Correspondance sans correspondante. Lettres en poste restante. Missive to miss. Je ne sais pas si c’est une nouvelle série. Mais je t’écris. Peut-être que tu te reconnaîtras, si tu existes ailleurs que dans ces lettres.

Toi,

J’admirais, je crois, ces relations épistolaires du temps où l’on envoyait par la malle-poste les courriers à leurs destinataires. C’était au début du XIXe siècle. Au temps des diligences, plus lentes, et l’on n’avait guère d’autres moyens de correspondre. Il fallait de la patience. Et l’on espérait la réponse pendant des jours.

J’aime cette idée du temps imposé. Attendre la réponse. Et savoir que ce qu’on écrit aura déjà vieilli lorsque ce sera lu. On écrivait moins, alors, me semble-t-il, sous le coup de l’émotion du moment : les propos tenus devaient garder un minimum de validité dans le temps.

Aujourd’hui, je peux t’écrire au moment presque où tu vas me lire, et c’est presque te parler : je ne prends pas garde avec autant de précision à la teneur de mes propos Je t’offre dans l’instant ce que je ressens et qui disparaîtra peut-être dans quelques minutes. A-t-il jamais été raisonnable de t’écrire ainsi ?

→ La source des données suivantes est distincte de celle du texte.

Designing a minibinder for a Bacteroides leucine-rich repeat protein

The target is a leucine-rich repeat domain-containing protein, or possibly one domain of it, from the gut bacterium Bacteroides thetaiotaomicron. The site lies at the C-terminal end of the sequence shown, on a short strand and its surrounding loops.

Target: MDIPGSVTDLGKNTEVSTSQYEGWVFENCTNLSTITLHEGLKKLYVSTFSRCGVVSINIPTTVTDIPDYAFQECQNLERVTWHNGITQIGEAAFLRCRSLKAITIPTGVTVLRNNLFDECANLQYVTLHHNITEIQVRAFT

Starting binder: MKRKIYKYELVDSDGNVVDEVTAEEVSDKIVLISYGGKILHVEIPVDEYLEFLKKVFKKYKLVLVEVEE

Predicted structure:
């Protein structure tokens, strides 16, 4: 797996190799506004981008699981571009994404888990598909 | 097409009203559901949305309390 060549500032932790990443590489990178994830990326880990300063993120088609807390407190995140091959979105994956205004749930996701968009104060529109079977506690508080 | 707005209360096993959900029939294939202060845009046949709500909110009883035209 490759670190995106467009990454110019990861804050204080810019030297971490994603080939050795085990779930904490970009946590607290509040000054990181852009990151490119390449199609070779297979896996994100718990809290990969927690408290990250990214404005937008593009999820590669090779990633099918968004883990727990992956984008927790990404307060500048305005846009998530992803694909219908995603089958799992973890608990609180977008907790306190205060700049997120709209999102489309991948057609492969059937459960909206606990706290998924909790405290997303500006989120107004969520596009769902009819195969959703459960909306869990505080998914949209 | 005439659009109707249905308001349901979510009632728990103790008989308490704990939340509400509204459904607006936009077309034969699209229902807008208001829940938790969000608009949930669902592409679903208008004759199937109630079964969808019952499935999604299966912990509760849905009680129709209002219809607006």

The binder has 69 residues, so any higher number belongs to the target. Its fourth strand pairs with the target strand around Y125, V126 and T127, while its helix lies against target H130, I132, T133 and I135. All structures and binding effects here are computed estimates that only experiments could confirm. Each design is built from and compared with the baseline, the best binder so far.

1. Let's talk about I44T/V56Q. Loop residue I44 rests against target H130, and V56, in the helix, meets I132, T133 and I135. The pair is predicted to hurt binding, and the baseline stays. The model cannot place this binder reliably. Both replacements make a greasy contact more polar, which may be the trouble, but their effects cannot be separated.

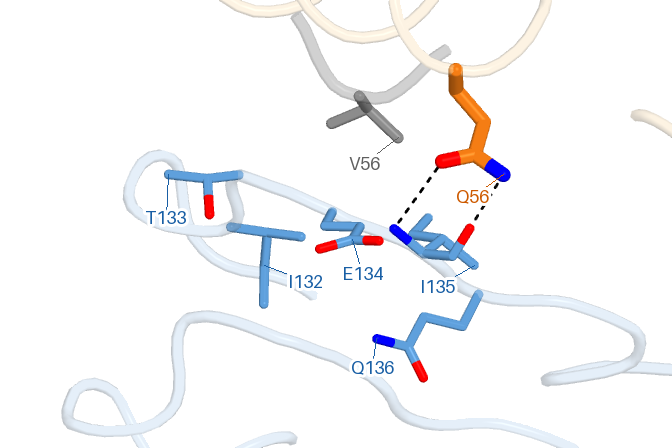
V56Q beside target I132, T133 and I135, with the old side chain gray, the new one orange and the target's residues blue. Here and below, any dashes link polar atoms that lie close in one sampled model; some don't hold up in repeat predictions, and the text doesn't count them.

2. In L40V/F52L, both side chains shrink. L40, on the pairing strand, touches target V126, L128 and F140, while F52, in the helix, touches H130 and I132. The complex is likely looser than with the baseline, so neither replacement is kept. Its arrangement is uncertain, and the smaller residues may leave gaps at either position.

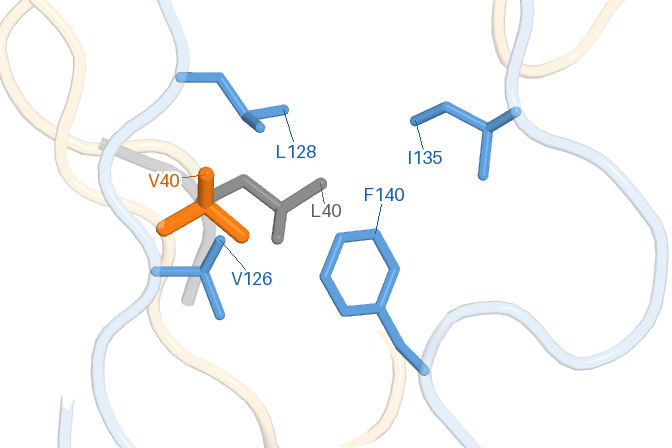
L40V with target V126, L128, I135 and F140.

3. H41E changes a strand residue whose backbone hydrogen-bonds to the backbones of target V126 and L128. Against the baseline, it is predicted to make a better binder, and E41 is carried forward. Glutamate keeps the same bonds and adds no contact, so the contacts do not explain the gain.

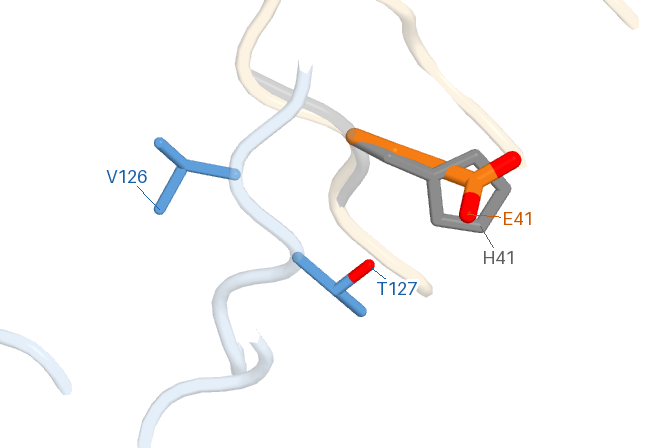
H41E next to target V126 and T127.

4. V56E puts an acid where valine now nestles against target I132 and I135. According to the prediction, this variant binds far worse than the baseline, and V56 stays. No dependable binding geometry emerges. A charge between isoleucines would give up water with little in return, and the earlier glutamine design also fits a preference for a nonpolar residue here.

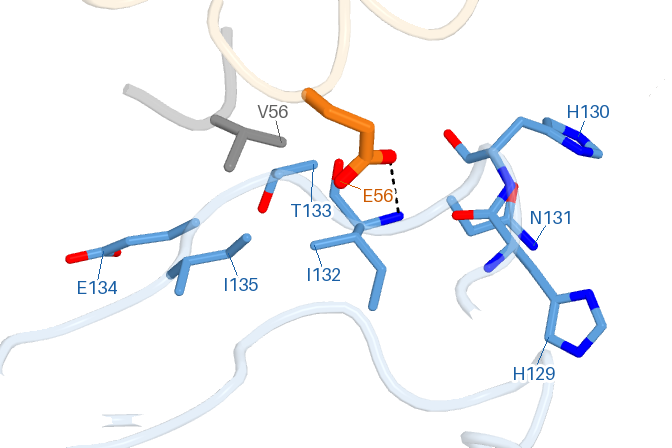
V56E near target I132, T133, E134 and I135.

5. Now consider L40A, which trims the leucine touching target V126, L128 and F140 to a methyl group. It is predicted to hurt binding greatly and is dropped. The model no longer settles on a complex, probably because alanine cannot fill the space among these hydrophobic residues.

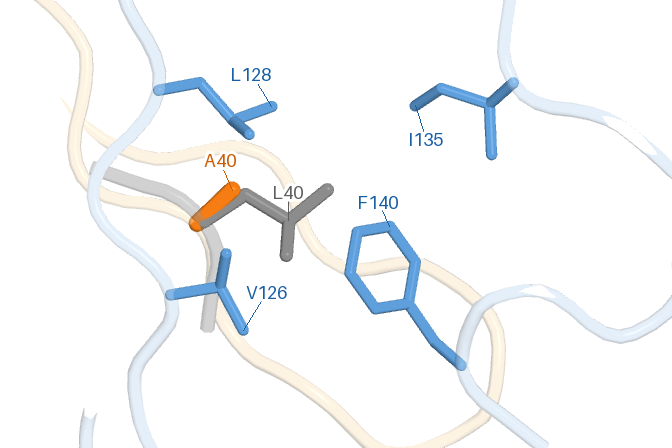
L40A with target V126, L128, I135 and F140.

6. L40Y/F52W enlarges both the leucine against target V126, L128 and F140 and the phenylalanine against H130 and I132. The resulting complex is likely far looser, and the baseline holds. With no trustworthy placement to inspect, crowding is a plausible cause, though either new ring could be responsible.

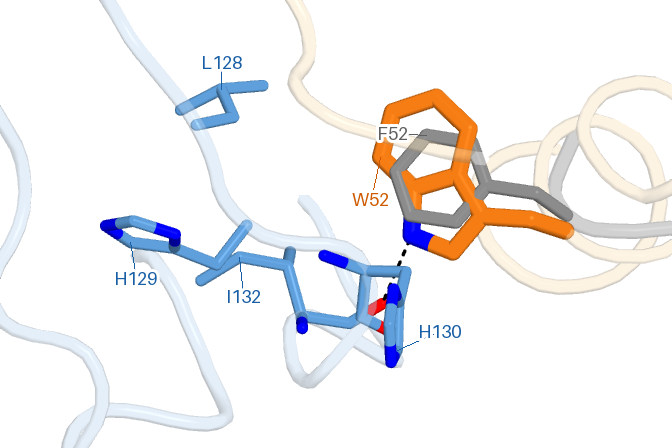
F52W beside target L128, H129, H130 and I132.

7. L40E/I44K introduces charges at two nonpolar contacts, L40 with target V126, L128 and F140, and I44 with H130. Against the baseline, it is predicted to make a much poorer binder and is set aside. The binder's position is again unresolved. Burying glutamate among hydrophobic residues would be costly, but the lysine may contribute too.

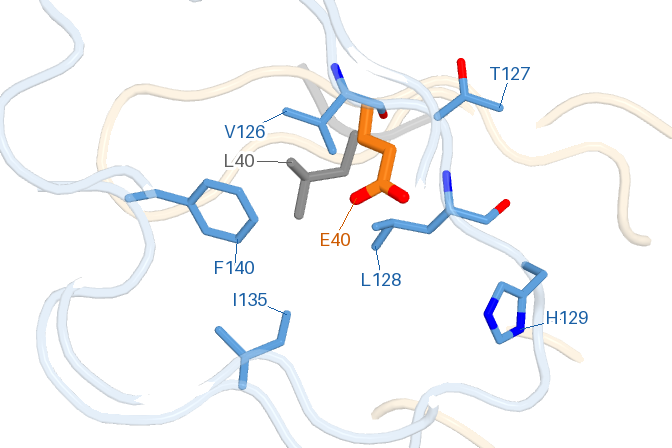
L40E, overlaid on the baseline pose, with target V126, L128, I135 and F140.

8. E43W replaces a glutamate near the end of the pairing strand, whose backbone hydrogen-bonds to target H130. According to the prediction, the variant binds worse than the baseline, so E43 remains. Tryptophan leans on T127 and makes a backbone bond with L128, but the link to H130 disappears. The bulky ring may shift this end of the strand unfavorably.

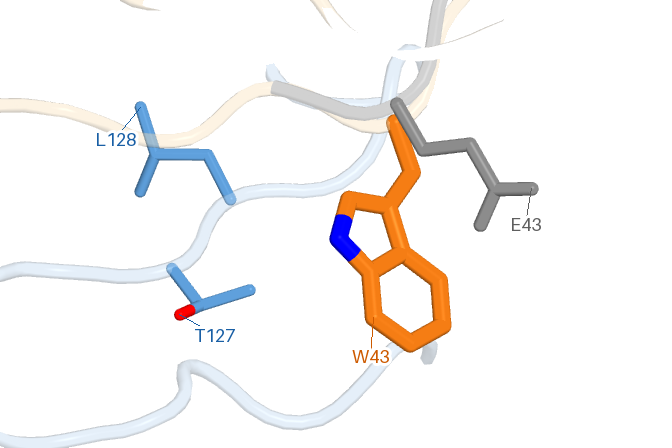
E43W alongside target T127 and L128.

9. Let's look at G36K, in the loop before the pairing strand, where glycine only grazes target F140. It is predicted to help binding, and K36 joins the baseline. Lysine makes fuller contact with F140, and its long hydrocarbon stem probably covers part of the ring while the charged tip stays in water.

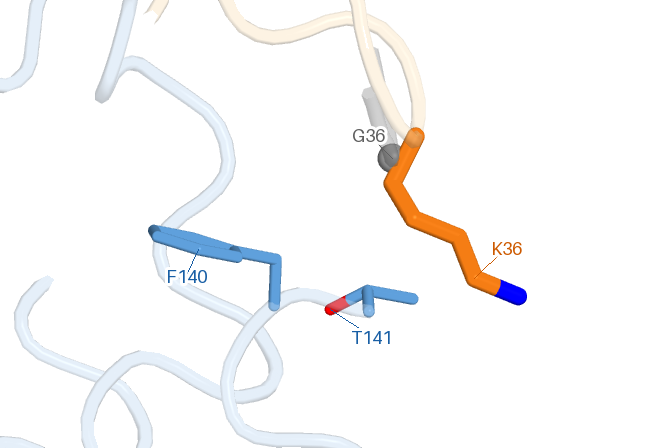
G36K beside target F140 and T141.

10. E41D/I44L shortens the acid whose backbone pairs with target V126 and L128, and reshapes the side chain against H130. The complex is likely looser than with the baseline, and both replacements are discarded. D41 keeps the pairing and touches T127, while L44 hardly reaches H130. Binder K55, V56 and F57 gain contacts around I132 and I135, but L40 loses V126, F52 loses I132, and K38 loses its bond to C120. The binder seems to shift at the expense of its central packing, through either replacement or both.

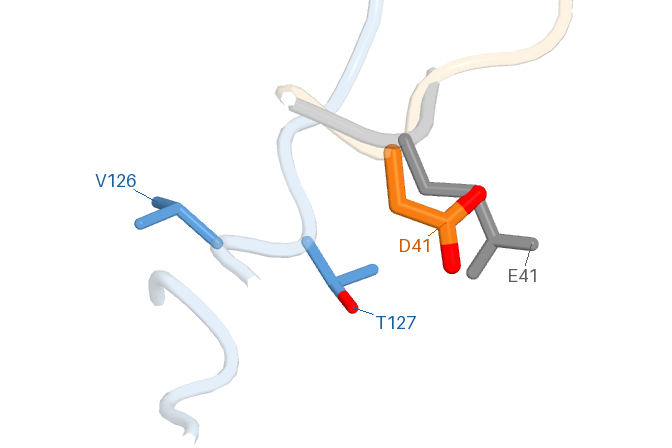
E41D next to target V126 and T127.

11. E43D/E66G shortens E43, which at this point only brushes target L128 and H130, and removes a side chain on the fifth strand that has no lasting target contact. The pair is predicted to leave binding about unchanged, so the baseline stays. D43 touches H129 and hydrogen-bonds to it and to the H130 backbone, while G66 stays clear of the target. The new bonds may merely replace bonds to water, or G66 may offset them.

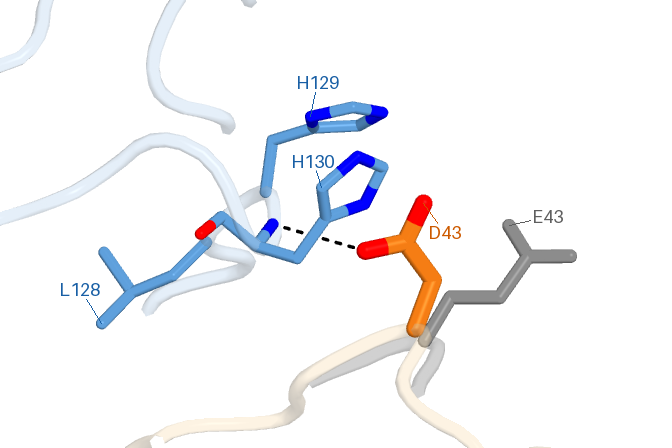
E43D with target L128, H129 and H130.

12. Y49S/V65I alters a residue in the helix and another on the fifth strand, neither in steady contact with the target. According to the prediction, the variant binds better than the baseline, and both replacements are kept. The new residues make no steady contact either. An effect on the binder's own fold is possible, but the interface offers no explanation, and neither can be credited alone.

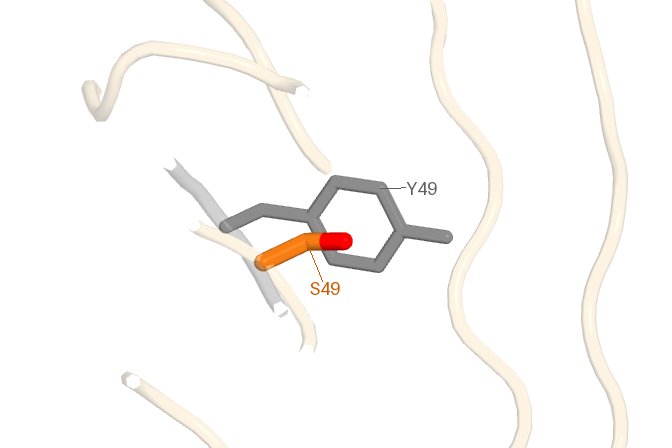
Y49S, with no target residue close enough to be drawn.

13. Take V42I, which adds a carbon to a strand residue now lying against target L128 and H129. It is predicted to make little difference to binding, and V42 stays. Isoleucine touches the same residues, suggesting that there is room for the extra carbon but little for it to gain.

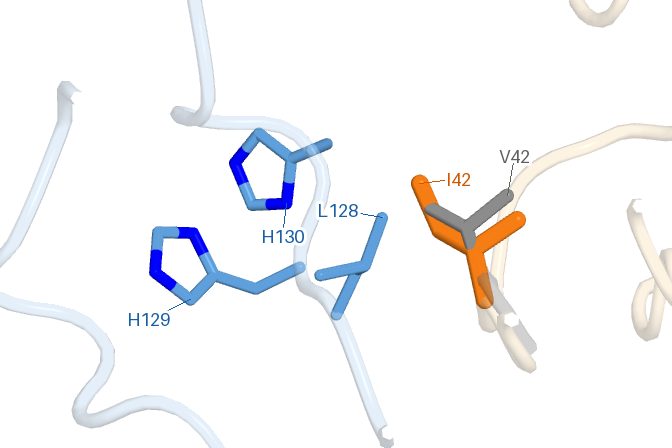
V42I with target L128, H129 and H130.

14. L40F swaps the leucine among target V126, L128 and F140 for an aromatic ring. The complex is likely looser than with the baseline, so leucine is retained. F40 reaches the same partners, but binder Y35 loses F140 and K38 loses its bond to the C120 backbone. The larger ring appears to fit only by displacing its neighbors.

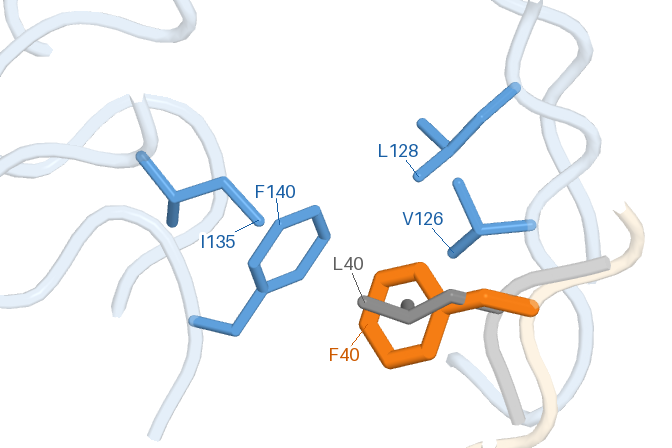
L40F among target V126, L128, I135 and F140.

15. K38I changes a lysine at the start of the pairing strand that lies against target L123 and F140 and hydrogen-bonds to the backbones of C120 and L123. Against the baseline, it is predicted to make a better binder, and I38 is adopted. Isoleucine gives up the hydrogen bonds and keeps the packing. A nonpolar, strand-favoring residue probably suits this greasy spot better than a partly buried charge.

Pardonne-moi pour ces lettres envoyées trop vite, à peine relues, dans l’émotion brute, encore intacte. Il aurait fallu que je sache plus souvent prendre le temps. Si j’avais su attendre l’arrivée des chevaux de la malle-poste, fatigués par la course, j’aurais pesé mes mots avec plus de précaution, plus de délicatesse, et je t’aurais évité l’émotion abrupte que tu n’avais pas à partager. Que pouvais-tu faire de tout cela ?

Il aurait fallu des jours de voyage pour laisser à mes phrases le temps du repos. Je n’ai pas su m’y contraindre. Trop besoin de partager ; mais rien ne nous obligeait à vivre à cette vitesse, rien ne m’obligeait à t’imposer cette cavalcade.

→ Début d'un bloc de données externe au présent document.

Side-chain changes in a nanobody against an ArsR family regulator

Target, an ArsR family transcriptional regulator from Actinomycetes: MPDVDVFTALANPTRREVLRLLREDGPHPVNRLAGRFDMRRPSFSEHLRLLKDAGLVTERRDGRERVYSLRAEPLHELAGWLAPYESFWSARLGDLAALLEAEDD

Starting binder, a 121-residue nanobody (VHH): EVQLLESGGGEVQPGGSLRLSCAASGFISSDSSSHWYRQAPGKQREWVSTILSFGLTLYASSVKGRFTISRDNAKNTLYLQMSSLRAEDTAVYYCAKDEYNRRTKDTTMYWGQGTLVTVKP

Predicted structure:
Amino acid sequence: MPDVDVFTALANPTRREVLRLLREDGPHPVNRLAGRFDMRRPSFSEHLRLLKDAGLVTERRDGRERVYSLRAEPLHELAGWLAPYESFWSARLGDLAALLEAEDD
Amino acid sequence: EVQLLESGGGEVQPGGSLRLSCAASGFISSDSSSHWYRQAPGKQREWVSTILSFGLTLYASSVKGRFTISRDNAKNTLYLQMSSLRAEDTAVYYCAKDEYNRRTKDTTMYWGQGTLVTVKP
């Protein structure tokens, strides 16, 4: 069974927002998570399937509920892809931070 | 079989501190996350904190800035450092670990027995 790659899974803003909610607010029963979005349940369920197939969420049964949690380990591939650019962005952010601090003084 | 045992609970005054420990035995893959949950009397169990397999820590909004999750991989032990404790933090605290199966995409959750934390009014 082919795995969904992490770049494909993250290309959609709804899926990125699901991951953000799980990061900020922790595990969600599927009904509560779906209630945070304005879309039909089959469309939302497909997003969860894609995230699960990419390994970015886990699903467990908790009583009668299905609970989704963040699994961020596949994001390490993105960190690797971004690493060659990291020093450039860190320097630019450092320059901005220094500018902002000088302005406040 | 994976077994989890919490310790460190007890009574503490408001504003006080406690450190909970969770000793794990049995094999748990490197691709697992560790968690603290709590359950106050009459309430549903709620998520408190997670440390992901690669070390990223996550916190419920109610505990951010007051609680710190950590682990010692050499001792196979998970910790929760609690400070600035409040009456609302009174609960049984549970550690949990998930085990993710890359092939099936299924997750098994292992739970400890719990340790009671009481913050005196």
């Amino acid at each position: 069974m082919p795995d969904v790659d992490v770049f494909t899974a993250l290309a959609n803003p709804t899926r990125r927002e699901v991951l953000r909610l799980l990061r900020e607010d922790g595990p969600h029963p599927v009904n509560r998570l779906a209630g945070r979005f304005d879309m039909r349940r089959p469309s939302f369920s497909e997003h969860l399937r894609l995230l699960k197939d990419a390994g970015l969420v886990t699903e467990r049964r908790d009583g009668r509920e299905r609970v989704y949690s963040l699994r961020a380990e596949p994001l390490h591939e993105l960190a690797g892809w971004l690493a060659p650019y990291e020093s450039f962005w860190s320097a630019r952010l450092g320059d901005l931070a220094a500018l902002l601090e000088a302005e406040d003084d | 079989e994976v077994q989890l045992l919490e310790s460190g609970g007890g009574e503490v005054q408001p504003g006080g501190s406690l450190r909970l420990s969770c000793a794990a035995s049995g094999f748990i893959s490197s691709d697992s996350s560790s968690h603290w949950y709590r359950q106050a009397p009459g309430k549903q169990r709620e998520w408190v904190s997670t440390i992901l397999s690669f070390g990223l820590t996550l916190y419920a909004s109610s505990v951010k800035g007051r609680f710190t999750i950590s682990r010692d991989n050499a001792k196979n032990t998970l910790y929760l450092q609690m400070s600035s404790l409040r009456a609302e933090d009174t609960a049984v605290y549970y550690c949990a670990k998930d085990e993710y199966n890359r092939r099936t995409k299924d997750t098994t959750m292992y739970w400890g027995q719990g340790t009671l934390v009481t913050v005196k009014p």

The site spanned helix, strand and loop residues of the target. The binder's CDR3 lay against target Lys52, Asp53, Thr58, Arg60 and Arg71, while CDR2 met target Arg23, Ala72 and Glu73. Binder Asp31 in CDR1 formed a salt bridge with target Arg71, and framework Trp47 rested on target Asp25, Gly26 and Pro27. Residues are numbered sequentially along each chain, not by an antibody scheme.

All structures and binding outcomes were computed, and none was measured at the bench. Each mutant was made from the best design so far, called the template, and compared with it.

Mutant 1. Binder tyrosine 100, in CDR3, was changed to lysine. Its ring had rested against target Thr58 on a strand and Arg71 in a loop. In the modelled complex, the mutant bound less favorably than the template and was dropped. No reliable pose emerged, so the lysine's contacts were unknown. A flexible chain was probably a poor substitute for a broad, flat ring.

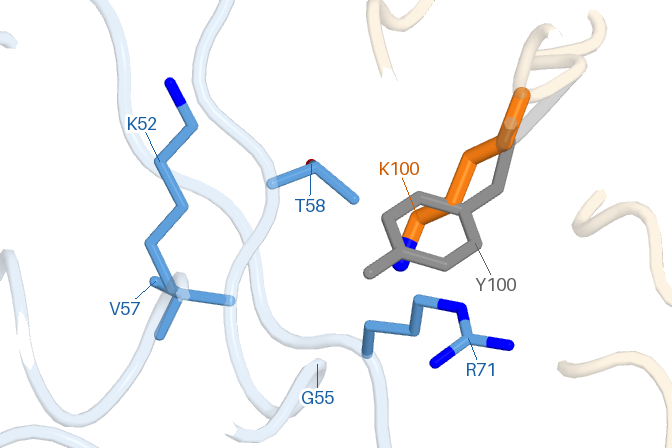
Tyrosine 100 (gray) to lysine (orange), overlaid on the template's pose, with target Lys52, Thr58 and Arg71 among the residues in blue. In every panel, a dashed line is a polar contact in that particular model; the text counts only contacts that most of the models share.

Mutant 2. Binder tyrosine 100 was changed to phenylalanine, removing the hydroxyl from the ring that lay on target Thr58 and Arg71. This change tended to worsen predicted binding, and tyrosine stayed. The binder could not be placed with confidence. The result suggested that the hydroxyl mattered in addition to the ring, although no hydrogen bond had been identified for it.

Je ressors meurtri de cette course insensée. J’en ressors désespéré. Je ne peux m’en prendre qu’à moi-même : c’est moi qui ai imposé ce rythme frénétique qui n’a laissé aucune place aux respirations. Je n’avais pas le choix, me semblait-il. Pas le choix. Tu parles. J’ai fait ce que j’ai pu, je crois. Et ce n’était pas assez.

Je regrette aujourd’hui. Trop tard comme sont les regrets, de n’avoir pas su ralentir à temps la cadence.